Work to complete:
Quote only the lines from the top of the listing below down to and including the line with "The two are".

-- Material to process follows --

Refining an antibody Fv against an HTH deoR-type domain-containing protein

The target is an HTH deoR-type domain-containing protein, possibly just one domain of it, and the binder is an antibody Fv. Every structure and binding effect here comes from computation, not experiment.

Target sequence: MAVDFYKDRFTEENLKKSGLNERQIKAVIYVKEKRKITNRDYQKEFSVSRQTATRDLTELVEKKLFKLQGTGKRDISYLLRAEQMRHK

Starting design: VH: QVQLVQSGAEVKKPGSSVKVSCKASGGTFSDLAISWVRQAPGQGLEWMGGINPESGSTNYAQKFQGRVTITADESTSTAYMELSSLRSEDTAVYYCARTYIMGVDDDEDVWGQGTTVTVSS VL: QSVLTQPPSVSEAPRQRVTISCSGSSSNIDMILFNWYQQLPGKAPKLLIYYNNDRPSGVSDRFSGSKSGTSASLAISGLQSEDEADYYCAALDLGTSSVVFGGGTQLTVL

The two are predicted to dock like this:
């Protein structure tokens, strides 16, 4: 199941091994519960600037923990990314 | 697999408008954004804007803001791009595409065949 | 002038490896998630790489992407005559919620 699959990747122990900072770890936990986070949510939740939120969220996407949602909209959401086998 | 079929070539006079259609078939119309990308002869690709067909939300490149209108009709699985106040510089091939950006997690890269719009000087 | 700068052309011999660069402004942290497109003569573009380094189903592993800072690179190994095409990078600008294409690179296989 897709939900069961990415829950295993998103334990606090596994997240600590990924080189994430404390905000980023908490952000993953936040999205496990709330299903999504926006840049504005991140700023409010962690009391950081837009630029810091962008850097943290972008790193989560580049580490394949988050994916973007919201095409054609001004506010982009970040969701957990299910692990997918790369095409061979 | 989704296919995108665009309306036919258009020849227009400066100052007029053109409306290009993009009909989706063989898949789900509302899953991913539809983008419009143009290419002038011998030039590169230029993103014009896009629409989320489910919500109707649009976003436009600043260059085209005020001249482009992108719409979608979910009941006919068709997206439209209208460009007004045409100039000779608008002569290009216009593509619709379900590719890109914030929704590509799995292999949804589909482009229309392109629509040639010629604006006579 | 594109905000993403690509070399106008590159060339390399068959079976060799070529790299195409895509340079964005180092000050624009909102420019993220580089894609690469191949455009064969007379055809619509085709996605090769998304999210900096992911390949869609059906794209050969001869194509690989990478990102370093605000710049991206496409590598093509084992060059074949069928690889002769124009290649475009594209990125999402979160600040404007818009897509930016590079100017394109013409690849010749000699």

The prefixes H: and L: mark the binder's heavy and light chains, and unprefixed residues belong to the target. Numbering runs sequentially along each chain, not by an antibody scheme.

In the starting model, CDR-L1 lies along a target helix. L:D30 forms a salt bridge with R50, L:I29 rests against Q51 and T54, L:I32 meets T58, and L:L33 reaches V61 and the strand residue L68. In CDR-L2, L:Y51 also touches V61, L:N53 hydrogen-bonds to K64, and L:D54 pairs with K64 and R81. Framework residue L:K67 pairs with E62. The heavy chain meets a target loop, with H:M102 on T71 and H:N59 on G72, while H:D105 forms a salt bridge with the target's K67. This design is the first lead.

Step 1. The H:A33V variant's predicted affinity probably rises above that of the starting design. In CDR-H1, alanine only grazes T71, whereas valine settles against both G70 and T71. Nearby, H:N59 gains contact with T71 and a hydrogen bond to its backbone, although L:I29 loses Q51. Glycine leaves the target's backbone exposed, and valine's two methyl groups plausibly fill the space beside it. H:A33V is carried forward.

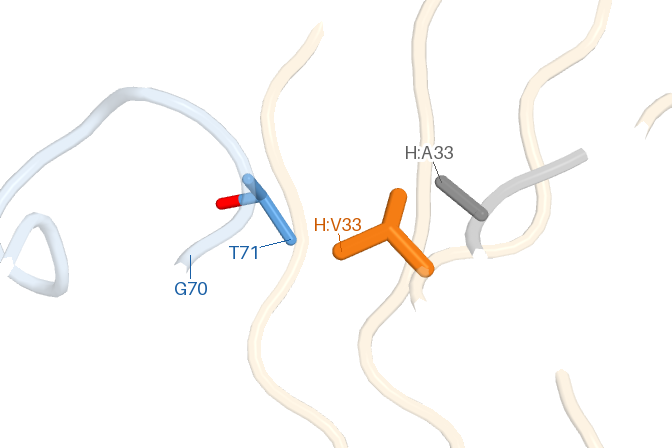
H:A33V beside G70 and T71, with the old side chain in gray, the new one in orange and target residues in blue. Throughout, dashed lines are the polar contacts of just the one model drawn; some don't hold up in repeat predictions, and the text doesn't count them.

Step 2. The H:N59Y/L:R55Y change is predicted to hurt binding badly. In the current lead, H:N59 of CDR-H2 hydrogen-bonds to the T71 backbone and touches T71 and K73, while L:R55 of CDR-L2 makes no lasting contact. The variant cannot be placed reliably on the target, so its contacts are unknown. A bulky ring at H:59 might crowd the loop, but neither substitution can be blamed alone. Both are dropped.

-- Material to process concluded --

Written response:
Refining an antibody Fv against an HTH deoR-type domain-containing protein

The target is an HTH deoR-type domain-containing protein, possibly just one domain of it, and the binder is an antibody Fv. Every structure and binding effect here comes from computation, not experiment.

Target sequence: MAVDFYKDRFTEENLKKSGLNERQIKAVIYVKEKRKITNRDYQKEFSVSRQTATRDLTELVEKKLFKLQGTGKRDISYLLRAEQMRHK

Starting design: VH: QVQLVQSGAEVKKPGSSVKVSCKASGGTFSDLAISWVRQAPGQGLEWMGGINPESGSTNYAQKFQGRVTITADESTSTAYMELSSLRSEDTAVYYCARTYIMGVDDDEDVWGQGTTVTVSS VL: QSVLTQPPSVSEAPRQRVTISCSGSSSNIDMILFNWYQQLPGKAPKLLIYYNNDRPSGVSDRFSGSKSGTSASLAISGLQSEDEADYYCAALDLGTSSVVFGGGTQLTVL

The two are predicted to dock like this:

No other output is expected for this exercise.